- Task objective
Could the listing be repeated exactly, with every picture dropped?
_ _ _ _ _ _ _
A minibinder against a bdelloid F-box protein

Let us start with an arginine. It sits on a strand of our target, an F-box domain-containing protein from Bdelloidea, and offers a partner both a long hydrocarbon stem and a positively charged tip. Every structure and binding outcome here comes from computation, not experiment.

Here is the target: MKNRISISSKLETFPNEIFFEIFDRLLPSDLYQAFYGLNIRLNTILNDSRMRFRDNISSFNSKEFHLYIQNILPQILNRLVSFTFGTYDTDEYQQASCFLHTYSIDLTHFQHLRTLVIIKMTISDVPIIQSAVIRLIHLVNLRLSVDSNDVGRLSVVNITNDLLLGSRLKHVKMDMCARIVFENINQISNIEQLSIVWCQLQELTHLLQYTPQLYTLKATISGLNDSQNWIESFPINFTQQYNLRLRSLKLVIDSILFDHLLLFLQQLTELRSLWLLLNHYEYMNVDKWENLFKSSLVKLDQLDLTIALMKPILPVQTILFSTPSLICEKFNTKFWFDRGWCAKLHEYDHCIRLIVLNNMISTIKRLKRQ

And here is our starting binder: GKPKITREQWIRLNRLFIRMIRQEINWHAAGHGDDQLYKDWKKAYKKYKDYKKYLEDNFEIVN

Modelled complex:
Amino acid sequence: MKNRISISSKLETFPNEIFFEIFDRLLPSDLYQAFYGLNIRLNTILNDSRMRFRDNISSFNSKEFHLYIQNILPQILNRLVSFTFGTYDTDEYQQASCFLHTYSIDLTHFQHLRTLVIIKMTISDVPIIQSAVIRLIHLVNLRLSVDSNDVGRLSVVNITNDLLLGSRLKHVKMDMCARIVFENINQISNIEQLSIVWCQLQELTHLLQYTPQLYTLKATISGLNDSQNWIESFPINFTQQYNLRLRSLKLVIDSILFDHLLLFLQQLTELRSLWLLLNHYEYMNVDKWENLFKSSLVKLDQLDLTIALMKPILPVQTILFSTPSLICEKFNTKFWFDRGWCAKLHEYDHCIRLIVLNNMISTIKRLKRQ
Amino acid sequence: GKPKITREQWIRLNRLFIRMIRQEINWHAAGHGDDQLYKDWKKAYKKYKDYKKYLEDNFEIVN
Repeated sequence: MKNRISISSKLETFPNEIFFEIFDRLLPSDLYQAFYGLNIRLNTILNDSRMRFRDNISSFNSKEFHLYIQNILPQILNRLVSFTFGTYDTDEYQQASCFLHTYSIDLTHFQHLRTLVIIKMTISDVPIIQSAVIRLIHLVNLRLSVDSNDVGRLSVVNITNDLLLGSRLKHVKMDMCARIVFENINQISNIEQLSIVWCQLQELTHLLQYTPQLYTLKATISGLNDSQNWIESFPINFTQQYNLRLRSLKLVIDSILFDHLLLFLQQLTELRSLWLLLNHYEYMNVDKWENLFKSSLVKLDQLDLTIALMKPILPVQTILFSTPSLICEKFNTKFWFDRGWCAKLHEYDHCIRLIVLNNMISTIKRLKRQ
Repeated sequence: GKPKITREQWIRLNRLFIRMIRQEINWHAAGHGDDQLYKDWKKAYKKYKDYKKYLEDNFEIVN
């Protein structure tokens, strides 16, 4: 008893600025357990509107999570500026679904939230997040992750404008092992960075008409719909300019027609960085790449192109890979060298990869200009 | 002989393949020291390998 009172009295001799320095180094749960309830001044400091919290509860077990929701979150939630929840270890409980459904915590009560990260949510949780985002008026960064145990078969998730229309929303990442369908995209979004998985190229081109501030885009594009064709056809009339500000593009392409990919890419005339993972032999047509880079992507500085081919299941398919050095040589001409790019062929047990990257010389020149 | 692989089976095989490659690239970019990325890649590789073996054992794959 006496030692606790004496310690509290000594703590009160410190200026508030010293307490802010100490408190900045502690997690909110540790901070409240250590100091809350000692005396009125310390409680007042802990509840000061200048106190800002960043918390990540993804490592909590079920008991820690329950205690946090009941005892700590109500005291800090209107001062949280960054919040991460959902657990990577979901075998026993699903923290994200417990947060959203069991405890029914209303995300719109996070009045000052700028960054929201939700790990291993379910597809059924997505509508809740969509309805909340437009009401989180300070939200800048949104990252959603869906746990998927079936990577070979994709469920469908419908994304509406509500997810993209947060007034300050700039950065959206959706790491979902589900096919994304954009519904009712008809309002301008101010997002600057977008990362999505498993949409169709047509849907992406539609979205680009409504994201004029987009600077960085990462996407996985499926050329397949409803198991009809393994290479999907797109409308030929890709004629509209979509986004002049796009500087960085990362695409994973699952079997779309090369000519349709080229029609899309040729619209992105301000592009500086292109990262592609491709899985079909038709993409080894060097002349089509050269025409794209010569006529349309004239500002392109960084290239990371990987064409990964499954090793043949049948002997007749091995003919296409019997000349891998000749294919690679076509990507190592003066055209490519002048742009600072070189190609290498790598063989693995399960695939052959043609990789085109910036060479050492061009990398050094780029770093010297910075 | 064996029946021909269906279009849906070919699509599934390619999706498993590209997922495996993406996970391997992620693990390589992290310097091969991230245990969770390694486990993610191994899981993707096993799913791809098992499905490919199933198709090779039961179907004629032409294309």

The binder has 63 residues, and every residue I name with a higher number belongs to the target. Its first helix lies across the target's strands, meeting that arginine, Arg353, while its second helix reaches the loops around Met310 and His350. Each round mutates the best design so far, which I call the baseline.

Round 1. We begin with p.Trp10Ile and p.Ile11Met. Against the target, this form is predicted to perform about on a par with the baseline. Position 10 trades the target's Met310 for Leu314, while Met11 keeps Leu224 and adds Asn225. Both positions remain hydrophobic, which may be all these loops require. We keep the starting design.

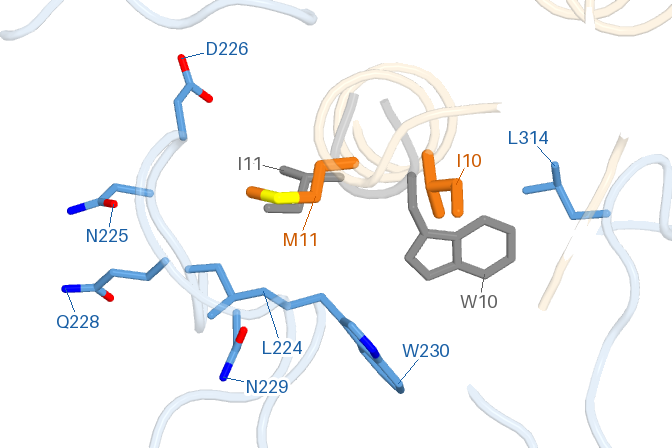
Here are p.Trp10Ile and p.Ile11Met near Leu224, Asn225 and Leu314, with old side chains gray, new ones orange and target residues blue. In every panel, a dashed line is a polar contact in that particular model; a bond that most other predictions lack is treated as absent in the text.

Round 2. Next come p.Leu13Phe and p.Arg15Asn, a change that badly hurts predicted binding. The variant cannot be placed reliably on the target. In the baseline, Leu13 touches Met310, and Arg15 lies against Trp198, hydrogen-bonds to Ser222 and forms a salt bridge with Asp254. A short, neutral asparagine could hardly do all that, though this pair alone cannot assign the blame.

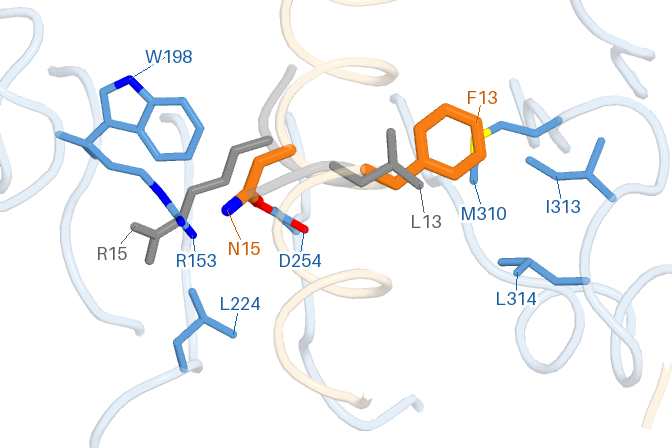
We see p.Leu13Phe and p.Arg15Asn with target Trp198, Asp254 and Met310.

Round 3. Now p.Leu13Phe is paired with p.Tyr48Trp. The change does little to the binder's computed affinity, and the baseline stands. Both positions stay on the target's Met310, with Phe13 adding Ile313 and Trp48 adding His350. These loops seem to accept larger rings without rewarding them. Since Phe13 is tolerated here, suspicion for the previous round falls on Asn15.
_ _ _ _ _ _ _
- Exercise result
A minibinder against a bdelloid F-box protein

Let us start with an arginine. It sits on a strand of our target, an F-box domain-containing protein from Bdelloidea, and offers a partner both a long hydrocarbon stem and a positively charged tip. Every structure and binding outcome here comes from computation, not experiment.

Here is the target: MKNRISISSKLETFPNEIFFEIFDRLLPSDLYQAFYGLNIRLNTILNDSRMRFRDNISSFNSKEFHLYIQNILPQILNRLVSFTFGTYDTDEYQQASCFLHTYSIDLTHFQHLRTLVIIKMTISDVPIIQSAVIRLIHLVNLRLSVDSNDVGRLSVVNITNDLLLGSRLKHVKMDMCARIVFENINQISNIEQLSIVWCQLQELTHLLQYTPQLYTLKATISGLNDSQNWIESFPINFTQQYNLRLRSLKLVIDSILFDHLLLFLQQLTELRSLWLLLNHYEYMNVDKWENLFKSSLVKLDQLDLTIALMKPILPVQTILFSTPSLICEKFNTKFWFDRGWCAKLHEYDHCIRLIVLNNMISTIKRLKRQ

And here is our starting binder: GKPKITREQWIRLNRLFIRMIRQEINWHAAGHGDDQLYKDWKKAYKKYKDYKKYLEDNFEIVN

Modelled complex:
Amino acid sequence: MKNRISISSKLETFPNEIFFEIFDRLLPSDLYQAFYGLNIRLNTILNDSRMRFRDNISSFNSKEFHLYIQNILPQILNRLVSFTFGTYDTDEYQQASCFLHTYSIDLTHFQHLRTLVIIKMTISDVPIIQSAVIRLIHLVNLRLSVDSNDVGRLSVVNITNDLLLGSRLKHVKMDMCARIVFENINQISNIEQLSIVWCQLQELTHLLQYTPQLYTLKATISGLNDSQNWIESFPINFTQQYNLRLRSLKLVIDSILFDHLLLFLQQLTELRSLWLLLNHYEYMNVDKWENLFKSSLVKLDQLDLTIALMKPILPVQTILFSTPSLICEKFNTKFWFDRGWCAKLHEYDHCIRLIVLNNMISTIKRLKRQ
Amino acid sequence: GKPKITREQWIRLNRLFIRMIRQEINWHAAGHGDDQLYKDWKKAYKKYKDYKKYLEDNFEIVN
Repeated sequence: MKNRISISSKLETFPNEIFFEIFDRLLPSDLYQAFYGLNIRLNTILNDSRMRFRDNISSFNSKEFHLYIQNILPQILNRLVSFTFGTYDTDEYQQASCFLHTYSIDLTHFQHLRTLVIIKMTISDVPIIQSAVIRLIHLVNLRLSVDSNDVGRLSVVNITNDLLLGSRLKHVKMDMCARIVFENINQISNIEQLSIVWCQLQELTHLLQYTPQLYTLKATISGLNDSQNWIESFPINFTQQYNLRLRSLKLVIDSILFDHLLLFLQQLTELRSLWLLLNHYEYMNVDKWENLFKSSLVKLDQLDLTIALMKPILPVQTILFSTPSLICEKFNTKFWFDRGWCAKLHEYDHCIRLIVLNNMISTIKRLKRQ
Repeated sequence: GKPKITREQWIRLNRLFIRMIRQEINWHAAGHGDDQLYKDWKKAYKKYKDYKKYLEDNFEIVN
């Protein structure tokens, strides 16, 4: 008893600025357990509107999570500026679904939230997040992750404008092992960075008409719909300019027609960085790449192109890979060298990869200009 | 002989393949020291390998 009172009295001799320095180094749960309830001044400091919290509860077990929701979150939630929840270890409980459904915590009560990260949510949780985002008026960064145990078969998730229309929303990442369908995209979004998985190229081109501030885009594009064709056809009339500000593009392409990919890419005339993972032999047509880079992507500085081919299941398919050095040589001409790019062929047990990257010389020149 | 692989089976095989490659690239970019990325890649590789073996054992794959 006496030692606790004496310690509290000594703590009160410190200026508030010293307490802010100490408190900045502690997690909110540790901070409240250590100091809350000692005396009125310390409680007042802990509840000061200048106190800002960043918390990540993804490592909590079920008991820690329950205690946090009941005892700590109500005291800090209107001062949280960054919040991460959902657990990577979901075998026993699903923290994200417990947060959203069991405890029914209303995300719109996070009045000052700028960054929201939700790990291993379910597809059924997505509508809740969509309805909340437009009401989180300070939200800048949104990252959603869906746990998927079936990577070979994709469920469908419908994304509406509500997810993209947060007034300050700039950065959206959706790491979902589900096919994304954009519904009712008809309002301008101010997002600057977008990362999505498993949409169709047509849907992406539609979205680009409504994201004029987009600077960085990462996407996985499926050329397949409803198991009809393994290479999907797109409308030929890709004629509209979509986004002049796009500087960085990362695409994973699952079997779309090369000519349709080229029609899309040729619209992105301000592009500086292109990262592609491709899985079909038709993409080894060097002349089509050269025409794209010569006529349309004239500002392109960084290239990371990987064409990964499954090793043949049948002997007749091995003919296409019997000349891998000749294919690679076509990507190592003066055209490519002048742009600072070189190609290498790598063989693995399960695939052959043609990789085109910036060479050492061009990398050094780029770093010297910075 | 064996029946021909269906279009849906070919699509599934390619999706498993590209997922495996993406996970391997992620693990390589992290310097091969991230245990969770390694486990993610191994899981993707096993799913791809098992499905490919199933198709090779039961179907004629032409294309």

The binder has 63 residues, and every residue I name with a higher number belongs to the target. Its first helix lies across the target's strands, meeting that arginine, Arg353, while its second helix reaches the loops around Met310 and His350. Each round mutates the best design so far, which I call the baseline.

Round 1. We begin with p.Trp10Ile and p.Ile11Met. Against the target, this form is predicted to perform about on a par with the baseline. Position 10 trades the target's Met310 for Leu314, while Met11 keeps Leu224 and adds Asn225. Both positions remain hydrophobic, which may be all these loops require. We keep the starting design.

Here are p.Trp10Ile and p.Ile11Met near Leu224, Asn225 and Leu314, with old side chains gray, new ones orange and target residues blue. In every panel, a dashed line is a polar contact in that particular model; a bond that most other predictions lack is treated as absent in the text.

Round 2. Next come p.Leu13Phe and p.Arg15Asn, a change that badly hurts predicted binding. The variant cannot be placed reliably on the target. In the baseline, Leu13 touches Met310, and Arg15 lies against Trp198, hydrogen-bonds to Ser222 and forms a salt bridge with Asp254. A short, neutral asparagine could hardly do all that, though this pair alone cannot assign the blame.

We see p.Leu13Phe and p.Arg15Asn with target Trp198, Asp254 and Met310.

Round 3. Now p.Leu13Phe is paired with p.Tyr48Trp. The change does little to the binder's computed affinity, and the baseline stands. Both positions stay on the target's Met310, with Phe13 adding Ile313 and Trp48 adding His350. These loops seem to accept larger rings without rewarding them. Since Phe13 is tolerated here, suspicion for the previous round falls on Asn15.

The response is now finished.